§ **What the task requires**: Below this line are records; write out exactly the lines from the one containing "acid at each" through the one containing "Binder L27I beside", with the pictures left out.

§ **Material shown**:
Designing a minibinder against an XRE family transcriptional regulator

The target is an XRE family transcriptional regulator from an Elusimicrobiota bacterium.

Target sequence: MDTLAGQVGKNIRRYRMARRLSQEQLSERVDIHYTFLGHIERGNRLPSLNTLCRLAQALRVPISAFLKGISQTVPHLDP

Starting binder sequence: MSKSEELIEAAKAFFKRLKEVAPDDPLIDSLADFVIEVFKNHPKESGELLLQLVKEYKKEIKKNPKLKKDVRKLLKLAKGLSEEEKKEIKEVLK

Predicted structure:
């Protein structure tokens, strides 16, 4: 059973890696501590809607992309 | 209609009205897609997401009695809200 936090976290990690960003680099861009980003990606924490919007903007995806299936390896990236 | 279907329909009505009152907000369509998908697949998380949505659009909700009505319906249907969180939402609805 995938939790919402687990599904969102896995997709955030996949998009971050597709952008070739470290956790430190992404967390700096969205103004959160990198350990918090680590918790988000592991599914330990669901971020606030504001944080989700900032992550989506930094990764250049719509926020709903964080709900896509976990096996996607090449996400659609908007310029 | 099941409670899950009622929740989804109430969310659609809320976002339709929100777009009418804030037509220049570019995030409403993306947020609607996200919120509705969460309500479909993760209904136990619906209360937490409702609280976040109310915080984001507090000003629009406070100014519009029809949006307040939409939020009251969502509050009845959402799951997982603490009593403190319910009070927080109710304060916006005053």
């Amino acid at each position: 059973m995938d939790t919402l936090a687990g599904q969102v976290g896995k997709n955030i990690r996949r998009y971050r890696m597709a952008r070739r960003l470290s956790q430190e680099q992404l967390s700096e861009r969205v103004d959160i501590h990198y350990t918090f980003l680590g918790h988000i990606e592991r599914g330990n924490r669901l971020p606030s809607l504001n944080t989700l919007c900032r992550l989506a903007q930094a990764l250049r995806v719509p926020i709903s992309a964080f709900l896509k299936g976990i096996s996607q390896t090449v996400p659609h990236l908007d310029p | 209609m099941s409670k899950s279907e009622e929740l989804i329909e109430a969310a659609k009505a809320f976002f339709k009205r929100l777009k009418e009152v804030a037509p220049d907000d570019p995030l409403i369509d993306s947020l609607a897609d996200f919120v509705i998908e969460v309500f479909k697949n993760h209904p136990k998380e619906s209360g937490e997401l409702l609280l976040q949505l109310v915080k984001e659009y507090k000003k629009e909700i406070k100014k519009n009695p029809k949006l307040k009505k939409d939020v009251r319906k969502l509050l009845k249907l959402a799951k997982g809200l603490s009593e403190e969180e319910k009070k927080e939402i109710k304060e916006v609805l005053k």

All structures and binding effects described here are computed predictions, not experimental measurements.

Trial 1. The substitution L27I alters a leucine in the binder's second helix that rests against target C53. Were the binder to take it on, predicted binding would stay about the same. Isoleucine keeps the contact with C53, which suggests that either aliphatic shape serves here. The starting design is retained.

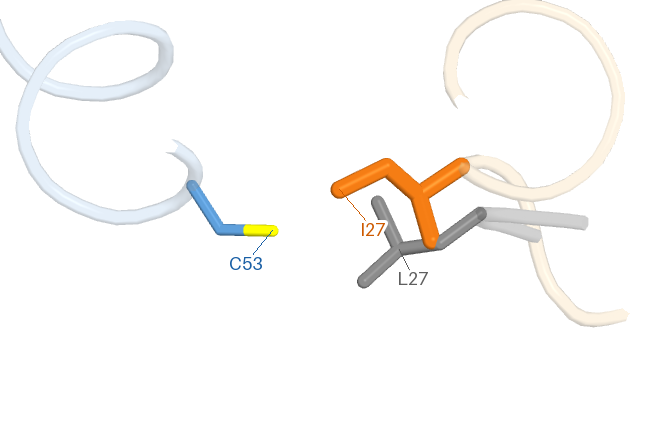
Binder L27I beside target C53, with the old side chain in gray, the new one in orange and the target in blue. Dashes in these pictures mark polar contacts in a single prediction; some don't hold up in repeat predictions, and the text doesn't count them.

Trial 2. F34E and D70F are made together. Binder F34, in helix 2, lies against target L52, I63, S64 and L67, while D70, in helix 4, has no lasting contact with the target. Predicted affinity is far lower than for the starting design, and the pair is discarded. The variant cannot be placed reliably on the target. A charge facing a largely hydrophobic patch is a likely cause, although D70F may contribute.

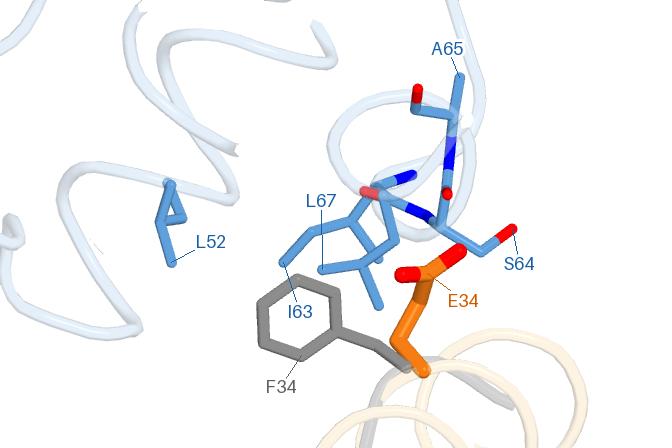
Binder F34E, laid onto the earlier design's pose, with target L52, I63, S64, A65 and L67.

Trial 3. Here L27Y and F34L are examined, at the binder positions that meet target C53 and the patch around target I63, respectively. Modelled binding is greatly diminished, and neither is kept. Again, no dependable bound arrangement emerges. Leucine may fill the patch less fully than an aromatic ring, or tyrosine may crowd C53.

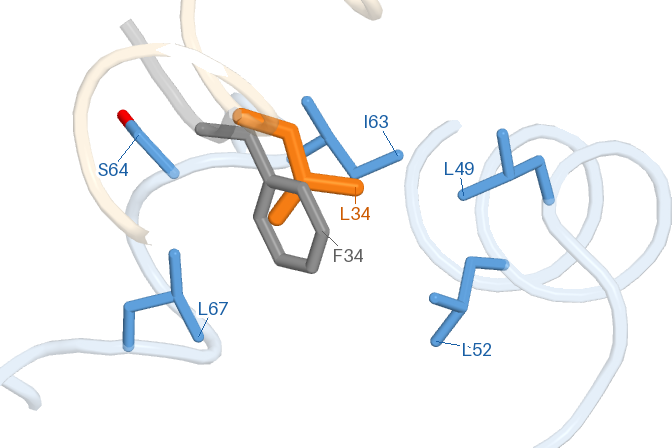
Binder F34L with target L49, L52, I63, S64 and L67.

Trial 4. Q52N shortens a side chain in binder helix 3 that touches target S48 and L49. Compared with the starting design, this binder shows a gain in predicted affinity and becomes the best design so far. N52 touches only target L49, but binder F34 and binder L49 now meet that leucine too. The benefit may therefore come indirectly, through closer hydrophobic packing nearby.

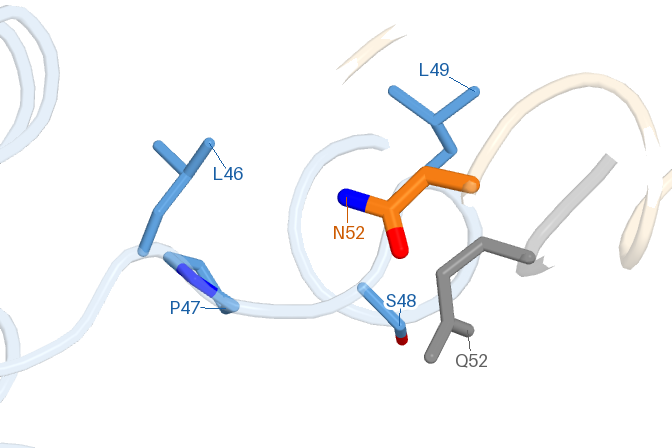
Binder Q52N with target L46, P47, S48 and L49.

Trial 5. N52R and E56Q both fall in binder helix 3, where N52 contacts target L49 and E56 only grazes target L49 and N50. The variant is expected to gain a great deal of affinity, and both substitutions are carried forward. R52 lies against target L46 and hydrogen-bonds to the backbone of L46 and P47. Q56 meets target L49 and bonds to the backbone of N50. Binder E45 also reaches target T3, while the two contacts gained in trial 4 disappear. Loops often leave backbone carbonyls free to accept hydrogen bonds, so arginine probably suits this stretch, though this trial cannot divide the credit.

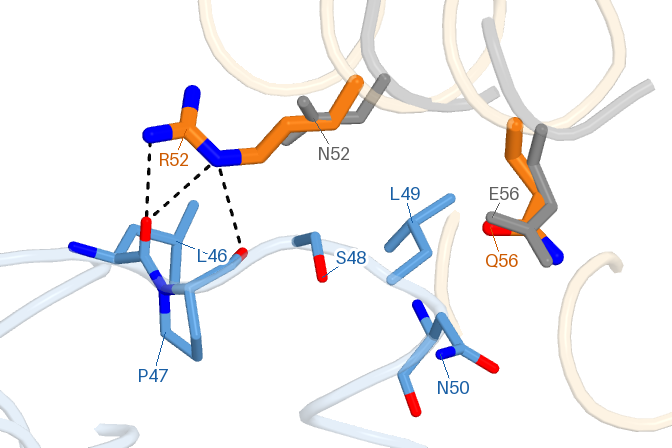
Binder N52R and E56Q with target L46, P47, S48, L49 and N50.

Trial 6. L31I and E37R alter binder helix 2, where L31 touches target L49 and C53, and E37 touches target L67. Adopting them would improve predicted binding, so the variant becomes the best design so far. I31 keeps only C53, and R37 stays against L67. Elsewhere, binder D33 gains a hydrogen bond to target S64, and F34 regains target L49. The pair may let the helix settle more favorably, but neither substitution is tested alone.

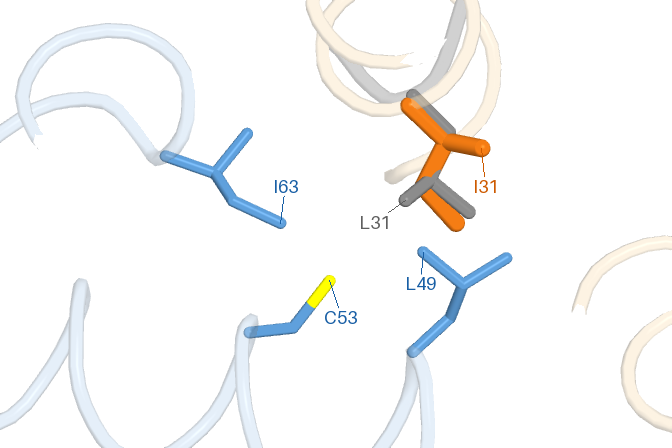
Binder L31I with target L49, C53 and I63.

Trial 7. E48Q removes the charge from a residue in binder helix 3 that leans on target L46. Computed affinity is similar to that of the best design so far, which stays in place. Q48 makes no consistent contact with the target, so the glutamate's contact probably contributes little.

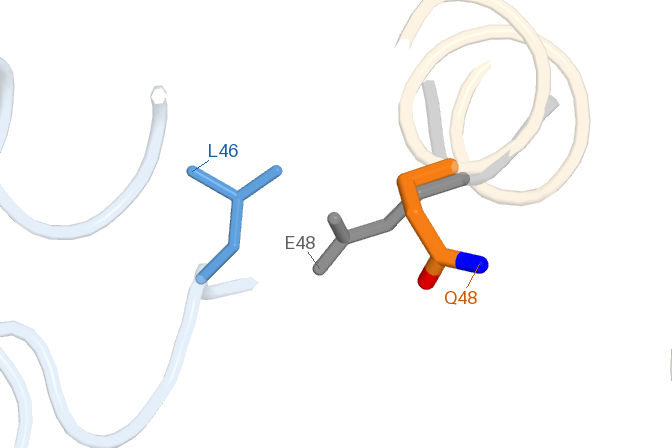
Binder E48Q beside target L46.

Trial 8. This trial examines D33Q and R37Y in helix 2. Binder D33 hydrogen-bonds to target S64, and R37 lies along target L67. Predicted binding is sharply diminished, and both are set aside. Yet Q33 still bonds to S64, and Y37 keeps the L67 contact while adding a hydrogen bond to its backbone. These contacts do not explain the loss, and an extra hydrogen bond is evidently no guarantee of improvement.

§ **Expected output**:
């Amino acid at each position: 059973m995938d939790t919402l936090a687990g599904q969102v976290g896995k997709n955030i990690r996949r998009y971050r890696m597709a952008r070739r960003l470290s956790q430190e680099q992404l967390s700096e861009r969205v103004d959160i501590h990198y350990t918090f980003l680590g918790h988000i990606e592991r599914g330990n924490r669901l971020p606030s809607l504001n944080t989700l919007c900032r992550l989506a903007q930094a990764l250049r995806v719509p926020i709903s992309a964080f709900l896509k299936g976990i096996s996607q390896t090449v996400p659609h990236l908007d310029p | 209609m099941s409670k899950s279907e009622e929740l989804i329909e109430a969310a659609k009505a809320f976002f339709k009205r929100l777009k009418e009152v804030a037509p220049d907000d570019p995030l409403i369509d993306s947020l609607a897609d996200f919120v509705i998908e969460v309500f479909k697949n993760h209904p136990k998380e619906s209360g937490e997401l409702l609280l976040q949505l109310v915080k984001e659009y507090k000003k629009e909700i406070k100014k519009n009695p029809k949006l307040k009505k939409d939020v009251r319906k969502l509050l009845k249907l959402a799951k997982g809200l603490s009593e403190e969180e319910k009070k927080e939402i109710k304060e916006v609805l005053k």

All structures and binding effects described here are computed predictions, not experimental measurements.

Trial 1. The substitution L27I alters a leucine in the binder's second helix that rests against target C53. Were the binder to take it on, predicted binding would stay about the same. Isoleucine keeps the contact with C53, which suggests that either aliphatic shape serves here. The starting design is retained.

Binder L27I beside target C53, with the old side chain in gray, the new one in orange and the target in blue. Dashes in these pictures mark polar contacts in a single prediction; some don't hold up in repeat predictions, and the text doesn't count them.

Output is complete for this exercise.